Exercise:
With the images removed, return every line below exactly as it reads.

Records for this exercise:

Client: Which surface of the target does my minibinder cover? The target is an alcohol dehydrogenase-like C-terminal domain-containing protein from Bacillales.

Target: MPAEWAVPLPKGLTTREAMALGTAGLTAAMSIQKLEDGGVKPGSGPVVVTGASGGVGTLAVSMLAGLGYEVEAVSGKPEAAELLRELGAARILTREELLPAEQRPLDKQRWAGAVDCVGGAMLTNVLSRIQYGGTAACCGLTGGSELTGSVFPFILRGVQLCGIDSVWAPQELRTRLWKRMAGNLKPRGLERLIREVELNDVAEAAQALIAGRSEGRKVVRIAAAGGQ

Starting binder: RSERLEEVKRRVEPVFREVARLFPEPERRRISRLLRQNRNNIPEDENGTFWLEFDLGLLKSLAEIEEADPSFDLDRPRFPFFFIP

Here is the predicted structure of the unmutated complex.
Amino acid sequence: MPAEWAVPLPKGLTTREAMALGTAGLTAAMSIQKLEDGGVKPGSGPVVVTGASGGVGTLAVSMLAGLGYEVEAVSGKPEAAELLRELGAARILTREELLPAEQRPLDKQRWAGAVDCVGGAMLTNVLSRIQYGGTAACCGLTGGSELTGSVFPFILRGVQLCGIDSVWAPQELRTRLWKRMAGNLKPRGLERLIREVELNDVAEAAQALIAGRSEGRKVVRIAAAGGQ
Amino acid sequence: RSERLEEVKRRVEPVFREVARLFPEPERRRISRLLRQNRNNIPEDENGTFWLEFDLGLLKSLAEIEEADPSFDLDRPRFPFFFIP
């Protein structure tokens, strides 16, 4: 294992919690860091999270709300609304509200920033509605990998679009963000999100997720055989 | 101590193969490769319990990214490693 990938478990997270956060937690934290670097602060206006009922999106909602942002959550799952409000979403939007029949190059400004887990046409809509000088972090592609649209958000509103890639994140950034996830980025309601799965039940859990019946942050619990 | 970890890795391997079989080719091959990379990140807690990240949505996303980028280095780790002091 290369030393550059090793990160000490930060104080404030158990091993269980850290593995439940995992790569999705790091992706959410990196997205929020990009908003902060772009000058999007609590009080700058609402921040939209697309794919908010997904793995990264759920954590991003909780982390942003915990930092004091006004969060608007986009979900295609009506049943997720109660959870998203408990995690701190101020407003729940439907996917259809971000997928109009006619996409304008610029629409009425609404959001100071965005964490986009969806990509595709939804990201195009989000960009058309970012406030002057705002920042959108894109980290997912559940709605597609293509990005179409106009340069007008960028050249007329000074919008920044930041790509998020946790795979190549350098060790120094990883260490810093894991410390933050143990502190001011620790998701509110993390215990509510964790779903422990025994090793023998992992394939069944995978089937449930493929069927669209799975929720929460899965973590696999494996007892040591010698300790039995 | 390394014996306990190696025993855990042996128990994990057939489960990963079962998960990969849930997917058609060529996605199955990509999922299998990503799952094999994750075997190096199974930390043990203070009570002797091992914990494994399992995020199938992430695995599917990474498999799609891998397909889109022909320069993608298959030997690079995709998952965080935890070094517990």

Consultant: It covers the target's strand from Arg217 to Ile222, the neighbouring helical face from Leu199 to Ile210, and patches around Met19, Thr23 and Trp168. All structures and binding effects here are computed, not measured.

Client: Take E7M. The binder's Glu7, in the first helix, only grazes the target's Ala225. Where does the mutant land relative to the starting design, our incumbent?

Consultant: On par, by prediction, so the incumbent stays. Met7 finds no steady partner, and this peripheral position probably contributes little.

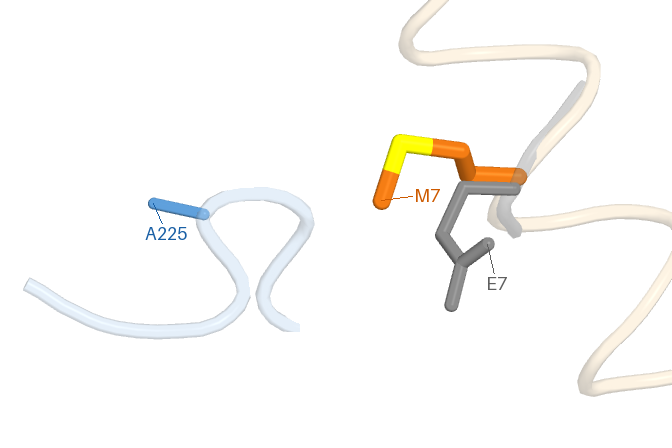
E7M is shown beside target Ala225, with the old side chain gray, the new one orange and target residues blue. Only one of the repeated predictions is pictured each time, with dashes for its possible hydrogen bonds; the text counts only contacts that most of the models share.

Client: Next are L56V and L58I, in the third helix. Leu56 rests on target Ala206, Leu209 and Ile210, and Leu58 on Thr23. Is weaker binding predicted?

Reply:
Client: Which surface of the target does my minibinder cover? The target is an alcohol dehydrogenase-like C-terminal domain-containing protein from Bacillales.

Target: MPAEWAVPLPKGLTTREAMALGTAGLTAAMSIQKLEDGGVKPGSGPVVVTGASGGVGTLAVSMLAGLGYEVEAVSGKPEAAELLRELGAARILTREELLPAEQRPLDKQRWAGAVDCVGGAMLTNVLSRIQYGGTAACCGLTGGSELTGSVFPFILRGVQLCGIDSVWAPQELRTRLWKRMAGNLKPRGLERLIREVELNDVAEAAQALIAGRSEGRKVVRIAAAGGQ

Starting binder: RSERLEEVKRRVEPVFREVARLFPEPERRRISRLLRQNRNNIPEDENGTFWLEFDLGLLKSLAEIEEADPSFDLDRPRFPFFFIP

Here is the predicted structure of the unmutated complex.
Amino acid sequence: MPAEWAVPLPKGLTTREAMALGTAGLTAAMSIQKLEDGGVKPGSGPVVVTGASGGVGTLAVSMLAGLGYEVEAVSGKPEAAELLRELGAARILTREELLPAEQRPLDKQRWAGAVDCVGGAMLTNVLSRIQYGGTAACCGLTGGSELTGSVFPFILRGVQLCGIDSVWAPQELRTRLWKRMAGNLKPRGLERLIREVELNDVAEAAQALIAGRSEGRKVVRIAAAGGQ
Amino acid sequence: RSERLEEVKRRVEPVFREVARLFPEPERRRISRLLRQNRNNIPEDENGTFWLEFDLGLLKSLAEIEEADPSFDLDRPRFPFFFIP
């Protein structure tokens, strides 16, 4: 294992919690860091999270709300609304509200920033509605990998679009963000999100997720055989 | 101590193969490769319990990214490693 990938478990997270956060937690934290670097602060206006009922999106909602942002959550799952409000979403939007029949190059400004887990046409809509000088972090592609649209958000509103890639994140950034996830980025309601799965039940859990019946942050619990 | 970890890795391997079989080719091959990379990140807690990240949505996303980028280095780790002091 290369030393550059090793990160000490930060104080404030158990091993269980850290593995439940995992790569999705790091992706959410990196997205929020990009908003902060772009000058999007609590009080700058609402921040939209697309794919908010997904793995990264759920954590991003909780982390942003915990930092004091006004969060608007986009979900295609009506049943997720109660959870998203408990995690701190101020407003729940439907996917259809971000997928109009006619996409304008610029629409009425609404959001100071965005964490986009969806990509595709939804990201195009989000960009058309970012406030002057705002920042959108894109980290997912559940709605597609293509990005179409106009340069007008960028050249007329000074919008920044930041790509998020946790795979190549350098060790120094990883260490810093894991410390933050143990502190001011620790998701509110993390215990509510964790779903422990025994090793023998992992394939069944995978089937449930493929069927669209799975929720929460899965973590696999494996007892040591010698300790039995 | 390394014996306990190696025993855990042996128990994990057939489960990963079962998960990969849930997917058609060529996605199955990509999922299998990503799952094999994750075997190096199974930390043990203070009570002797091992914990494994399992995020199938992430695995599917990474498999799609891998397909889109022909320069993608298959030997690079995709998952965080935890070094517990």

Consultant: It covers the target's strand from Arg217 to Ile222, the neighbouring helical face from Leu199 to Ile210, and patches around Met19, Thr23 and Trp168. All structures and binding effects here are computed, not measured.

Client: Take E7M. The binder's Glu7, in the first helix, only grazes the target's Ala225. Where does the mutant land relative to the starting design, our incumbent?

Consultant: On par, by prediction, so the incumbent stays. Met7 finds no steady partner, and this peripheral position probably contributes little.

E7M is shown beside target Ala225, with the old side chain gray, the new one orange and target residues blue. Only one of the repeated predictions is pictured each time, with dashes for its possible hydrogen bonds; the text counts only contacts that most of the models share.

Client: Next are L56V and L58I, in the third helix. Leu56 rests on target Ala206, Leu209 and Ile210, and Leu58 on Thr23. Is weaker binding predicted?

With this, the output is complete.